Every record must be transcribed in its entirety, apart from the images, which are to be omitted.

* RECORDS SHOWN:
────────────────────────────────────────

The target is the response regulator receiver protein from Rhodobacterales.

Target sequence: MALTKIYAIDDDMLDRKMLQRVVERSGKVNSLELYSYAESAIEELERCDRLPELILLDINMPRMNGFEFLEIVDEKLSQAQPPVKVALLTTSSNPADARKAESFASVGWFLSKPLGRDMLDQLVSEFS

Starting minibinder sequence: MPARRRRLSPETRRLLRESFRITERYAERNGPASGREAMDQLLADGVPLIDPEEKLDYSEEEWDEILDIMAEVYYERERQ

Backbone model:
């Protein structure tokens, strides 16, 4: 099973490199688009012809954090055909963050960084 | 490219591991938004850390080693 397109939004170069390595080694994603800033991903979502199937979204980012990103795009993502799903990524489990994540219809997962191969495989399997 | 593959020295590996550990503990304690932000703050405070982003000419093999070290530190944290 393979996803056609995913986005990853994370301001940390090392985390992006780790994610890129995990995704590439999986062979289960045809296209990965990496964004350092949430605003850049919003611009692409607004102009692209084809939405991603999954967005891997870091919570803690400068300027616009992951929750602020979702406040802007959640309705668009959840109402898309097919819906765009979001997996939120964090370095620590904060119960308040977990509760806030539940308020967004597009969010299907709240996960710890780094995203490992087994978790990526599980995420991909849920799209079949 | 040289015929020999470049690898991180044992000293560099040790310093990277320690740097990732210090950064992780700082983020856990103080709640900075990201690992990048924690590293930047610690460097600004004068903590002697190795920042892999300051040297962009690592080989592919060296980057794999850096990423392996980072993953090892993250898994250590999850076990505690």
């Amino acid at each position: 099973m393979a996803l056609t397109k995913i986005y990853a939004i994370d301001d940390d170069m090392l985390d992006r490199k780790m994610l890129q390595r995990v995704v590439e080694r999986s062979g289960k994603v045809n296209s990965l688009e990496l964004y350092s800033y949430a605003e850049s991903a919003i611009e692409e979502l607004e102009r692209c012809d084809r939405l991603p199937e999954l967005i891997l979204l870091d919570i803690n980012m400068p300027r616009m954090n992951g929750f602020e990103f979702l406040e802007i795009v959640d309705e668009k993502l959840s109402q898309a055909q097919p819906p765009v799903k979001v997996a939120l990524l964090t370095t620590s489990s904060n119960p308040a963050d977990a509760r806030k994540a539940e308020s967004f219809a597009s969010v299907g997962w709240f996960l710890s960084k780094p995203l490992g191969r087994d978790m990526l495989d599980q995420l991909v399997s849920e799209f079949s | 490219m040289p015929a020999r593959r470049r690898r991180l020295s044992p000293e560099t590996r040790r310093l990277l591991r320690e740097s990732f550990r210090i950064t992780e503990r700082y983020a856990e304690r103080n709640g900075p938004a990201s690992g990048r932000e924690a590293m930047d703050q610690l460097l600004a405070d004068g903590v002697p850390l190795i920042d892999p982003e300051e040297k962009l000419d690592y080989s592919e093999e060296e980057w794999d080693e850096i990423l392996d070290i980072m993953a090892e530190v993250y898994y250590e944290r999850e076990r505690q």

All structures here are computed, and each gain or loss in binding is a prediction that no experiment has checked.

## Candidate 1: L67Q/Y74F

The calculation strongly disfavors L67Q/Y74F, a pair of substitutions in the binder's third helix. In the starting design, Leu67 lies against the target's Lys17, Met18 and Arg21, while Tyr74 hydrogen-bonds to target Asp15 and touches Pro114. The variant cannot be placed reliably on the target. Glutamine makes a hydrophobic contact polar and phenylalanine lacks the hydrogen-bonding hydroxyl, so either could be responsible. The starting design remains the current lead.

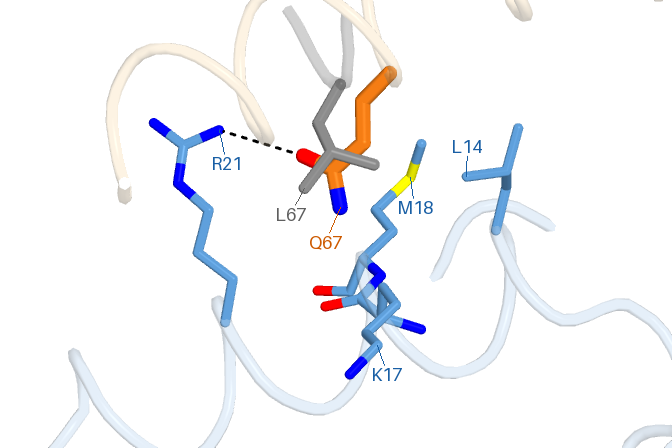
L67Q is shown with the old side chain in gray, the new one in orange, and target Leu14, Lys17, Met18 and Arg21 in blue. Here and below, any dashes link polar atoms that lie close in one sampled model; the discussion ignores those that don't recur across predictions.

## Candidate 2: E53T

────────────────────────────────────────

* ANSWER BOX:
The target is the response regulator receiver protein from Rhodobacterales.

Target sequence: MALTKIYAIDDDMLDRKMLQRVVERSGKVNSLELYSYAESAIEELERCDRLPELILLDINMPRMNGFEFLEIVDEKLSQAQPPVKVALLTTSSNPADARKAESFASVGWFLSKPLGRDMLDQLVSEFS

Starting minibinder sequence: MPARRRRLSPETRRLLRESFRITERYAERNGPASGREAMDQLLADGVPLIDPEEKLDYSEEEWDEILDIMAEVYYERERQ

Backbone model:
């Protein structure tokens, strides 16, 4: 099973490199688009012809954090055909963050960084 | 490219591991938004850390080693 397109939004170069390595080694994603800033991903979502199937979204980012990103795009993502799903990524489990994540219809997962191969495989399997 | 593959020295590996550990503990304690932000703050405070982003000419093999070290530190944290 393979996803056609995913986005990853994370301001940390090392985390992006780790994610890129995990995704590439999986062979289960045809296209990965990496964004350092949430605003850049919003611009692409607004102009692209084809939405991603999954967005891997870091919570803690400068300027616009992951929750602020979702406040802007959640309705668009959840109402898309097919819906765009979001997996939120964090370095620590904060119960308040977990509760806030539940308020967004597009969010299907709240996960710890780094995203490992087994978790990526599980995420991909849920799209079949 | 040289015929020999470049690898991180044992000293560099040790310093990277320690740097990732210090950064992780700082983020856990103080709640900075990201690992990048924690590293930047610690460097600004004068903590002697190795920042892999300051040297962009690592080989592919060296980057794999850096990423392996980072993953090892993250898994250590999850076990505690």
């Amino acid at each position: 099973m393979a996803l056609t397109k995913i986005y990853a939004i994370d301001d940390d170069m090392l985390d992006r490199k780790m994610l890129q390595r995990v995704v590439e080694r999986s062979g289960k994603v045809n296209s990965l688009e990496l964004y350092s800033y949430a605003e850049s991903a919003i611009e692409e979502l607004e102009r692209c012809d084809r939405l991603p199937e999954l967005i891997l979204l870091d919570i803690n980012m400068p300027r616009m954090n992951g929750f602020e990103f979702l406040e802007i795009v959640d309705e668009k993502l959840s109402q898309a055909q097919p819906p765009v799903k979001v997996a939120l990524l964090t370095t620590s489990s904060n119960p308040a963050d977990a509760r806030k994540a539940e308020s967004f219809a597009s969010v299907g997962w709240f996960l710890s960084k780094p995203l490992g191969r087994d978790m990526l495989d599980q995420l991909v399997s849920e799209f079949s | 490219m040289p015929a020999r593959r470049r690898r991180l020295s044992p000293e560099t590996r040790r310093l990277l591991r320690e740097s990732f550990r210090i950064t992780e503990r700082y983020a856990e304690r103080n709640g900075p938004a990201s690992g990048r932000e924690a590293m930047d703050q610690l460097l600004a405070d004068g903590v002697p850390l190795i920042d892999p982003e300051e040297k962009l000419d690592y080989s592919e093999e060296e980057w794999d080693e850096i990423l392996d070290i980072m993953a090892e530190v993250y898994y250590e944290r999850e076990r505690q």

All structures here are computed, and each gain or loss in binding is a prediction that no experiment has checked.

## Candidate 1: L67Q/Y74F

The calculation strongly disfavors L67Q/Y74F, a pair of substitutions in the binder's third helix. In the starting design, Leu67 lies against the target's Lys17, Met18 and Arg21, while Tyr74 hydrogen-bonds to target Asp15 and touches Pro114. The variant cannot be placed reliably on the target. Glutamine makes a hydrophobic contact polar and phenylalanine lacks the hydrogen-bonding hydroxyl, so either could be responsible. The starting design remains the current lead.

L67Q is shown with the old side chain in gray, the new one in orange, and target Leu14, Lys17, Met18 and Arg21 in blue. Here and below, any dashes link polar atoms that lie close in one sampled model; the discussion ignores those that don't recur across predictions.

## Candidate 2: E53T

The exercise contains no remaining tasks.